**ABOUT THIS TASK**: Count lines, not occurrences: report how many lines in the records hold the string "overlaid", and nothing else.

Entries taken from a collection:
+-------+

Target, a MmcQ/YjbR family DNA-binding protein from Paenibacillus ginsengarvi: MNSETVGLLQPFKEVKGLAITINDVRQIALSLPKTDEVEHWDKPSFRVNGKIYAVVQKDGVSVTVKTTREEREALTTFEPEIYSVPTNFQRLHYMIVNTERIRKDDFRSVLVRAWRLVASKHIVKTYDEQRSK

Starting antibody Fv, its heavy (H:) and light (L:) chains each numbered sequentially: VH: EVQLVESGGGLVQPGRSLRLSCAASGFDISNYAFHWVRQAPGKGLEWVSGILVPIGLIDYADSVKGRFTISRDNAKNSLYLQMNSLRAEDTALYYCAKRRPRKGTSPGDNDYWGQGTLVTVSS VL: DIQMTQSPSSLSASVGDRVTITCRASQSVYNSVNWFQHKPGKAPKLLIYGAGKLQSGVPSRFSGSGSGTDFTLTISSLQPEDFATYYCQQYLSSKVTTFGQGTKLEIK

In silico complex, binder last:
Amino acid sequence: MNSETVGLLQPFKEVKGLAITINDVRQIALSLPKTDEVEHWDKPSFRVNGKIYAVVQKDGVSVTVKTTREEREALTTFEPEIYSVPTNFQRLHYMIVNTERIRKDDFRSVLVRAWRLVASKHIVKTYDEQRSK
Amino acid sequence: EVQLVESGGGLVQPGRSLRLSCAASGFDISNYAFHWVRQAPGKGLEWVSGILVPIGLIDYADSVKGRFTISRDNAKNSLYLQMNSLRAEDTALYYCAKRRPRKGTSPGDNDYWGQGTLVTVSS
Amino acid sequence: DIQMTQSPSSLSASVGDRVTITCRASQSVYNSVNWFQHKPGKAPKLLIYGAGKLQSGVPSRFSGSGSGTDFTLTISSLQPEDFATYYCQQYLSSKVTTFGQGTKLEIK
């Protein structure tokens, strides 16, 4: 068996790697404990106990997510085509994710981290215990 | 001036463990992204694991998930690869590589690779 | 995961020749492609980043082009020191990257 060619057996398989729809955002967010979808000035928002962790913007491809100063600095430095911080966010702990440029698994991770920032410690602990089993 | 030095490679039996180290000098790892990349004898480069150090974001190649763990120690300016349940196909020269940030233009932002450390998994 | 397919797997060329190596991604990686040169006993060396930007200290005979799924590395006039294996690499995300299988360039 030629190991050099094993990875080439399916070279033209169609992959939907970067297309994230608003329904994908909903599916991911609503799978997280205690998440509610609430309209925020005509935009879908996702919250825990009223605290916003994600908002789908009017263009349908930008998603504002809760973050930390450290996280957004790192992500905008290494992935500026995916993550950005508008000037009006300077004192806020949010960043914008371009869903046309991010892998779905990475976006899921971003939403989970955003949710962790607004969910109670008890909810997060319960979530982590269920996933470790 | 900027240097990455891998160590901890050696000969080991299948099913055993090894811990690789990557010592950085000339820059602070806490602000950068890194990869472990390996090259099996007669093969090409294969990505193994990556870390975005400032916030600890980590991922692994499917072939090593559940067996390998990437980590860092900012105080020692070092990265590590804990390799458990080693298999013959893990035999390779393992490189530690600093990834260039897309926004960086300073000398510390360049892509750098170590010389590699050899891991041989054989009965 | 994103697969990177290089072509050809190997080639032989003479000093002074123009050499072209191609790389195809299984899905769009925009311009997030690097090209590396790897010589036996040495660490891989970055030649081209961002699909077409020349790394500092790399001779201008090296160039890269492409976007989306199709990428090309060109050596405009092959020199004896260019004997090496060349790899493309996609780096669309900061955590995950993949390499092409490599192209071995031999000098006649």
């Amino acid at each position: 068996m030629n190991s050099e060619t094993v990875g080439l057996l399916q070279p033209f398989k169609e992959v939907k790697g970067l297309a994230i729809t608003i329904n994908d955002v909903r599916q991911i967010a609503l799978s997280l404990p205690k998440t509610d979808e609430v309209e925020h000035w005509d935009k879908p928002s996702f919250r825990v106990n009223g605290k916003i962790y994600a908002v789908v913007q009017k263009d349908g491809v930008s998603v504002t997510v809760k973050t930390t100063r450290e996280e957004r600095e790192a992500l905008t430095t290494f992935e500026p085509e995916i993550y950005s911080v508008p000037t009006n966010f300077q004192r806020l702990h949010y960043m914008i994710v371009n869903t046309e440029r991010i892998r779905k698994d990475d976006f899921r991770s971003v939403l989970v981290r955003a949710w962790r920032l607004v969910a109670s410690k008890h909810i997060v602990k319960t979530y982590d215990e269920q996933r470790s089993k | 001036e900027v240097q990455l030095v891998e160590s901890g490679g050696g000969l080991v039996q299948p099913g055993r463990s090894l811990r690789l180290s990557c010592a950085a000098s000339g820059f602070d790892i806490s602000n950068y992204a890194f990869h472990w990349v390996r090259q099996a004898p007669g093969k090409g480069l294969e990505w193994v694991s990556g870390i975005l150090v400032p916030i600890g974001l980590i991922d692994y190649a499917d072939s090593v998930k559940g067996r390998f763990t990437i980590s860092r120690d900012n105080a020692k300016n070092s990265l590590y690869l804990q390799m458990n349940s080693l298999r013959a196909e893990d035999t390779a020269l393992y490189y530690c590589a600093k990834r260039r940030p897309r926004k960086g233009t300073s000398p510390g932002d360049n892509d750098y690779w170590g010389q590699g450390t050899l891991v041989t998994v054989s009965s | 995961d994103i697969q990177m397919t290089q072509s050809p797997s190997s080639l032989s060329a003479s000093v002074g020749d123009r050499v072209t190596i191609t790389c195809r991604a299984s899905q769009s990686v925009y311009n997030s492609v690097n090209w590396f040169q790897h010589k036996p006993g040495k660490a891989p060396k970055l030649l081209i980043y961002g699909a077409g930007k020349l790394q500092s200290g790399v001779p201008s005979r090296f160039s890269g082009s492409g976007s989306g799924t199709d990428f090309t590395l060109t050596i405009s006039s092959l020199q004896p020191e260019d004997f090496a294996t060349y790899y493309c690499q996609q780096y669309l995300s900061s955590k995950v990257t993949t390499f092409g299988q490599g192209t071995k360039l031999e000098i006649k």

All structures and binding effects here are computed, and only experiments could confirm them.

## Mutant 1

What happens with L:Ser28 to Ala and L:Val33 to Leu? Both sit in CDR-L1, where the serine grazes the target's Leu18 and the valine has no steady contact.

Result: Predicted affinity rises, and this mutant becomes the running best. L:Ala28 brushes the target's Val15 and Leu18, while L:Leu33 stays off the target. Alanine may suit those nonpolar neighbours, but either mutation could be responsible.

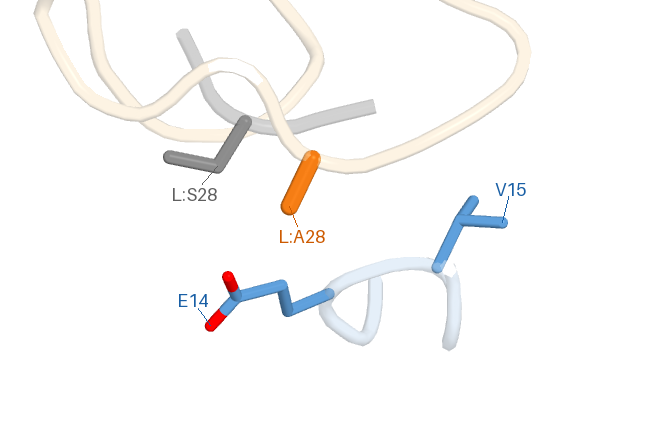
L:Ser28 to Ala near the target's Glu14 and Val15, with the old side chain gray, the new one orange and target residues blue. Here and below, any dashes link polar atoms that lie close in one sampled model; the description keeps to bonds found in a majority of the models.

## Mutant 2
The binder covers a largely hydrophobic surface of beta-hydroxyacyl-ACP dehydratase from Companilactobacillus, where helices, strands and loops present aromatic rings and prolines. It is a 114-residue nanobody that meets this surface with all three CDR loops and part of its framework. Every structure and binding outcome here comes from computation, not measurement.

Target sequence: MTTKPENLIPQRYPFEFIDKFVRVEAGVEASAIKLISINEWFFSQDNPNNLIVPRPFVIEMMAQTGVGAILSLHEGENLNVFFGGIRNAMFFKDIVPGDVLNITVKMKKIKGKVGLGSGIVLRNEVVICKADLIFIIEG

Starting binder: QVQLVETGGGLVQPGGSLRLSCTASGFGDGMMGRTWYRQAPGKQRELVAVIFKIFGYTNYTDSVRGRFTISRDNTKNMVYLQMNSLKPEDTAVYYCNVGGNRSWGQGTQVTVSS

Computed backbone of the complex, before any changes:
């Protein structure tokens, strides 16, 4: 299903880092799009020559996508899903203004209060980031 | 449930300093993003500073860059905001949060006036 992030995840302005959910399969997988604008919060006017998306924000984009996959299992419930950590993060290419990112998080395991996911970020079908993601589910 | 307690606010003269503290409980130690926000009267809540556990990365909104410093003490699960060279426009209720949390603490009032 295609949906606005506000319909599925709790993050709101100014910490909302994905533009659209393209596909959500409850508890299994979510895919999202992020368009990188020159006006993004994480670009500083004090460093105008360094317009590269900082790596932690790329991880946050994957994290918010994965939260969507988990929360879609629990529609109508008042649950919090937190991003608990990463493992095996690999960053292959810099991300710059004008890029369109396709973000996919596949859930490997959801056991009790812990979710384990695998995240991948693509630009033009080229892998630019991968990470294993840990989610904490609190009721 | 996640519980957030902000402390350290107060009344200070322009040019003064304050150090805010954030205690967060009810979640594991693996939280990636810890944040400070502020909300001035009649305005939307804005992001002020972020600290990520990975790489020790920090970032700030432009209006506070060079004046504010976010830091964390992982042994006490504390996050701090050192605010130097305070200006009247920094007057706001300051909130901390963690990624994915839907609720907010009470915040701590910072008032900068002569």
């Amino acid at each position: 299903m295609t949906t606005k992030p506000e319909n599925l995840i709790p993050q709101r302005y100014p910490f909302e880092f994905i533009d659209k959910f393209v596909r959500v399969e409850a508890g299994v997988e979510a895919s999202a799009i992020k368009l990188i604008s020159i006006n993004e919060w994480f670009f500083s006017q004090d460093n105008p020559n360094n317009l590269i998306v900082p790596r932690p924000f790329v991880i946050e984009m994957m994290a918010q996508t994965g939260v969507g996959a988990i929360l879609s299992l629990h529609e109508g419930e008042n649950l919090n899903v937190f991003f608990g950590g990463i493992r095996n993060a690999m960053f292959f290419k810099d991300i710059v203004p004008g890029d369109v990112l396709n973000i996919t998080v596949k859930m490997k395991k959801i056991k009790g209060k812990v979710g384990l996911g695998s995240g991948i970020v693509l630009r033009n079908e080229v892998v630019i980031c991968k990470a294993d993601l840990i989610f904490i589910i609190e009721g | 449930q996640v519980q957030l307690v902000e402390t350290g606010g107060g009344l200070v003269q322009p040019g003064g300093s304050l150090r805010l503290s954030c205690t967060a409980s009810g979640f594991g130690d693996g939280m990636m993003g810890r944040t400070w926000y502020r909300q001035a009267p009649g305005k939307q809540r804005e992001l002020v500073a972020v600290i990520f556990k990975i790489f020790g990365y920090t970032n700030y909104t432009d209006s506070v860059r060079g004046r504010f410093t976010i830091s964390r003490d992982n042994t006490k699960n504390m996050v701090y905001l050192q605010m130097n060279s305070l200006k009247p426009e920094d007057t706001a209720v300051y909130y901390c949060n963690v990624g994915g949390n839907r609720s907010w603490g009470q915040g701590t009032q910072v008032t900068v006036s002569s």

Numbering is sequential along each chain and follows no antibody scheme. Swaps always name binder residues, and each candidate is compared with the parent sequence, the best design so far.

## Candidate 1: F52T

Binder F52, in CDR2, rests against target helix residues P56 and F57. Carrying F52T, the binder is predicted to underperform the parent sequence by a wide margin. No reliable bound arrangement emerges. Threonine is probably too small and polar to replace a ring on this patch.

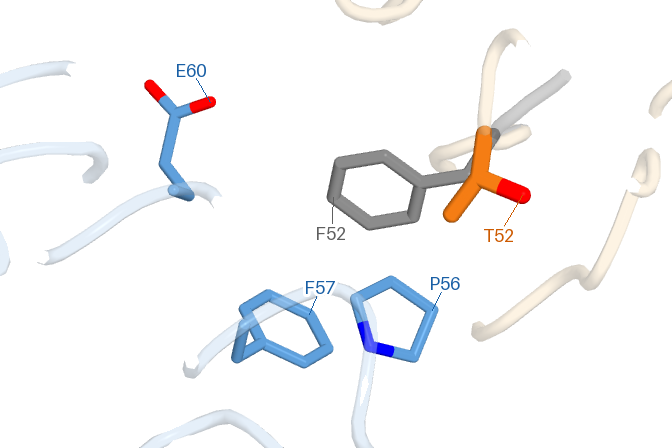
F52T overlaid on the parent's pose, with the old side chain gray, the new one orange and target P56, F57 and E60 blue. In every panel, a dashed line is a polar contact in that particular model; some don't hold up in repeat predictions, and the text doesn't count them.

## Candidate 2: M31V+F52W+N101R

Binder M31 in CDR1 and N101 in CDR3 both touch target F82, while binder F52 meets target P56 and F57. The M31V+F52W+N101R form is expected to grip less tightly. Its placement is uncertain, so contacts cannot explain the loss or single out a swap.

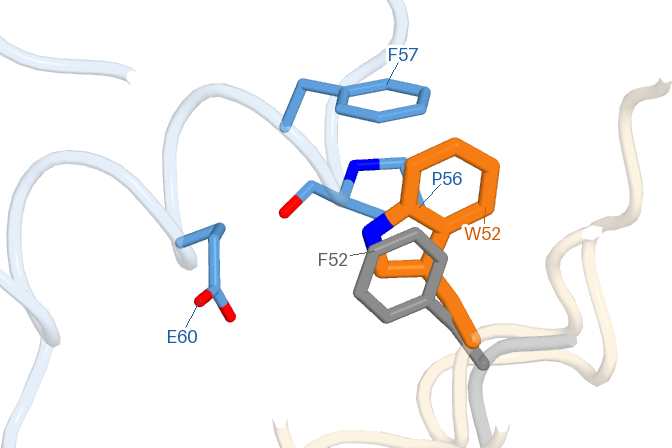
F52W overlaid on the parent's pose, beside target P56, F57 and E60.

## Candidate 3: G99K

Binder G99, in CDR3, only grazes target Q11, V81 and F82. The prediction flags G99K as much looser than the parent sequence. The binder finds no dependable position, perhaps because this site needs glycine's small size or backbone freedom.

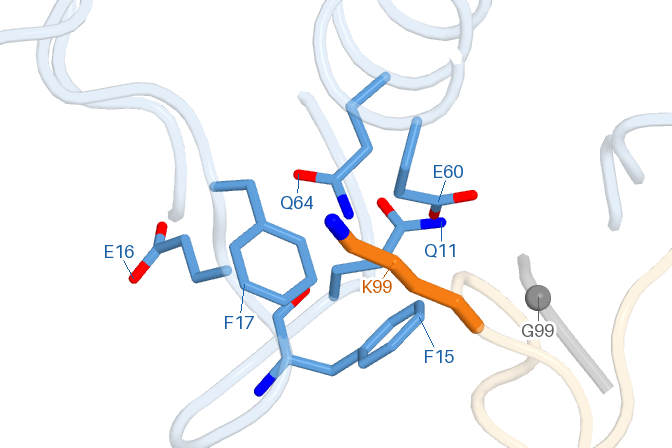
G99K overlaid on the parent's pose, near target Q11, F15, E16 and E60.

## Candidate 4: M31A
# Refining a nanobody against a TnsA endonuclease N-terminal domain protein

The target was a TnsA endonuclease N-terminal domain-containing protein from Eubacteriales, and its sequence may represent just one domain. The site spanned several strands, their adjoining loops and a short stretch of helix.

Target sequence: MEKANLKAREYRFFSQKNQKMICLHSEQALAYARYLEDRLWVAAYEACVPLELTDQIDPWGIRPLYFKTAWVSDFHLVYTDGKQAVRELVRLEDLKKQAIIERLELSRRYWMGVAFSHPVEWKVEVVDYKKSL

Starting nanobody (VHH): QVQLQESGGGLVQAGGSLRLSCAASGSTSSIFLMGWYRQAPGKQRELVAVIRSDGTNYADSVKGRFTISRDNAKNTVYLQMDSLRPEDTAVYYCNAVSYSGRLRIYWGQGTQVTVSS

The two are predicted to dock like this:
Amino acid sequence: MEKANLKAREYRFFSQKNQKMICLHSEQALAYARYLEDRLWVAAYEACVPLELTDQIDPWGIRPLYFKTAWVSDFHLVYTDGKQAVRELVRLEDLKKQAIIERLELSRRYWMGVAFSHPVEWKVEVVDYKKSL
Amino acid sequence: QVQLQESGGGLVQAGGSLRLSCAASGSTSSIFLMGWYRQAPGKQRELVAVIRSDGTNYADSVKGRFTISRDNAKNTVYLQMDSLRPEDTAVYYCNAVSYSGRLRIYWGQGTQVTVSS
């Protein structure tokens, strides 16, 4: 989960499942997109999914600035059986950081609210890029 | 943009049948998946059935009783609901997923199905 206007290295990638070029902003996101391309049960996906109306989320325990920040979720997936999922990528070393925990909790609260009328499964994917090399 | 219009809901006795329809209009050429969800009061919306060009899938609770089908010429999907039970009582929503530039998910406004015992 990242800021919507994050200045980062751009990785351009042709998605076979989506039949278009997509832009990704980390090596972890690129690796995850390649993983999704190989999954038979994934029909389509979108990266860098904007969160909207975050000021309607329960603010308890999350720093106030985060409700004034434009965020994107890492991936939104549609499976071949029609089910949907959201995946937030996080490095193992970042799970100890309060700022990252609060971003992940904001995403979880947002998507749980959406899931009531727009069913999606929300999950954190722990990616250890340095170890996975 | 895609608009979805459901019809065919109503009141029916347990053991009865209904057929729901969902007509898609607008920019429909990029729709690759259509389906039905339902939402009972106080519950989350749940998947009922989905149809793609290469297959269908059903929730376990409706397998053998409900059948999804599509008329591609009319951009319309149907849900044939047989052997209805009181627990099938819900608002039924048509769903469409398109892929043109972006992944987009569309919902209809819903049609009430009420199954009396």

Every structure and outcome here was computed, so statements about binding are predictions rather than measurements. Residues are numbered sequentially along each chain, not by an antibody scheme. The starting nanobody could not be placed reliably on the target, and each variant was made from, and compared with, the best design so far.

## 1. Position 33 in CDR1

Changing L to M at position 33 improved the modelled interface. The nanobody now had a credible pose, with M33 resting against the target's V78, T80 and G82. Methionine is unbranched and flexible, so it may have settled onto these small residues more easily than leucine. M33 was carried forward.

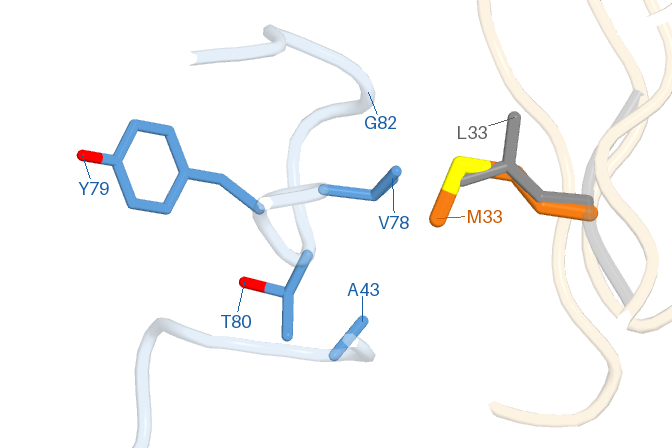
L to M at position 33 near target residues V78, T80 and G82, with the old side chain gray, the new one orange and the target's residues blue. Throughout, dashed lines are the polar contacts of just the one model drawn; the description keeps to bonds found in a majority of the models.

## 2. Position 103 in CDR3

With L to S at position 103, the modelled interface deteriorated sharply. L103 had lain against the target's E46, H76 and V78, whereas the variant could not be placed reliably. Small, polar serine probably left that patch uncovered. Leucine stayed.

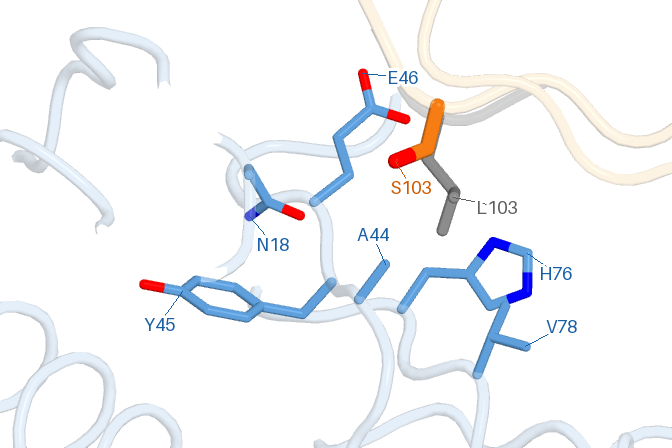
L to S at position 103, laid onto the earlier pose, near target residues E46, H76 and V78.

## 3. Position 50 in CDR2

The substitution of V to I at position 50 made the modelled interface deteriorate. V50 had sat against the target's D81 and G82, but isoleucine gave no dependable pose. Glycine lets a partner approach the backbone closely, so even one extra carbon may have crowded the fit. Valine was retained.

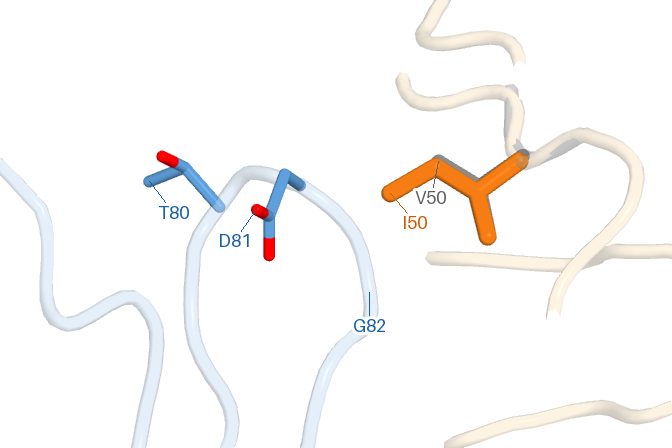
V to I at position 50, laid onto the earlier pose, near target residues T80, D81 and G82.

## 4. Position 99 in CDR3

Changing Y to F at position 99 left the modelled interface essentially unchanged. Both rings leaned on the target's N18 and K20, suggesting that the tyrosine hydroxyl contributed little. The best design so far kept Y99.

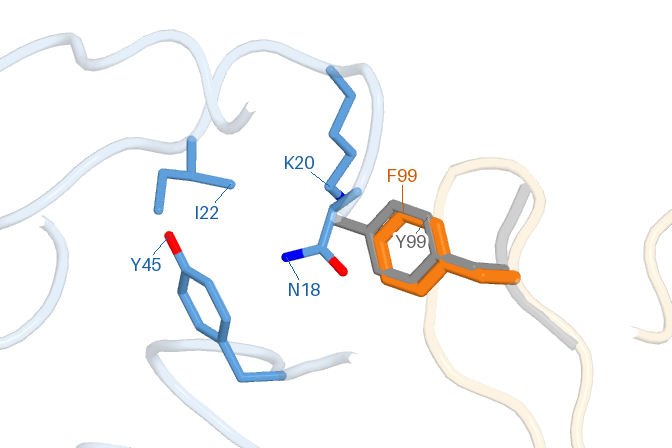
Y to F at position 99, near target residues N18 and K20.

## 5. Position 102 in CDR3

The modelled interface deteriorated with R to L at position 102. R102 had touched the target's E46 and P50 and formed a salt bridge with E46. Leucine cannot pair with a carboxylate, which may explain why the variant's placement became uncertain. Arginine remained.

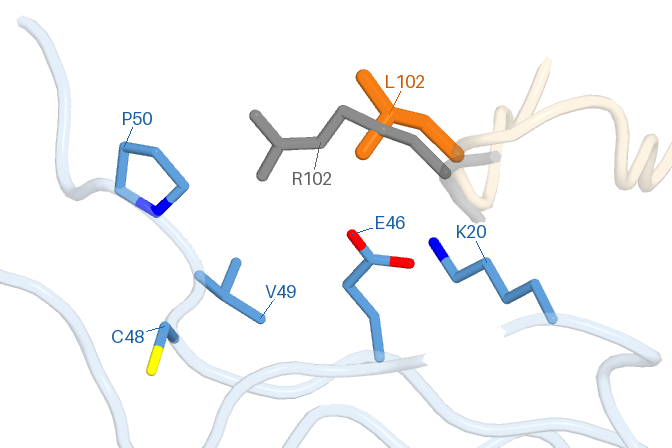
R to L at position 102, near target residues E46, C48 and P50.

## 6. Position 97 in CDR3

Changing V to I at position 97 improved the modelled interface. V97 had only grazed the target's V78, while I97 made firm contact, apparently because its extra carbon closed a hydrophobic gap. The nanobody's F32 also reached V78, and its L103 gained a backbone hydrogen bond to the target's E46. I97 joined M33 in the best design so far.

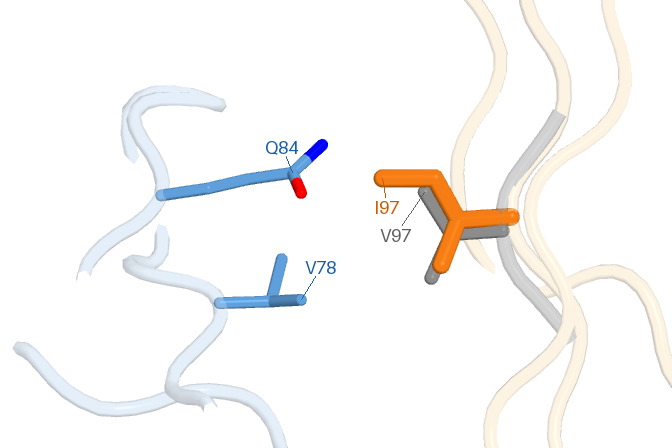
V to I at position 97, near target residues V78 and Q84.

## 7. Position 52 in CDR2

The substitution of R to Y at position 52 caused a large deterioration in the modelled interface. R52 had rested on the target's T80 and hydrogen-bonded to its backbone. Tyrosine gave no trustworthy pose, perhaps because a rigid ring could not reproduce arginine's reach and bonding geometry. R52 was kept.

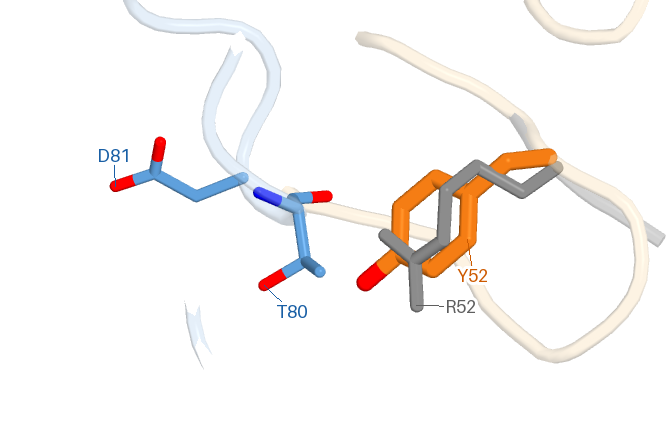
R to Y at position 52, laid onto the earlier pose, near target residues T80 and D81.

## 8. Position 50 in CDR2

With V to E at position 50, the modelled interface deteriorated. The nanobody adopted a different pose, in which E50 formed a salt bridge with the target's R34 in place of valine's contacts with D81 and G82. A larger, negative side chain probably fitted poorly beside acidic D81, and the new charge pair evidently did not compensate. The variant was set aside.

+-------+

**RESULT OF THE TASK**: 3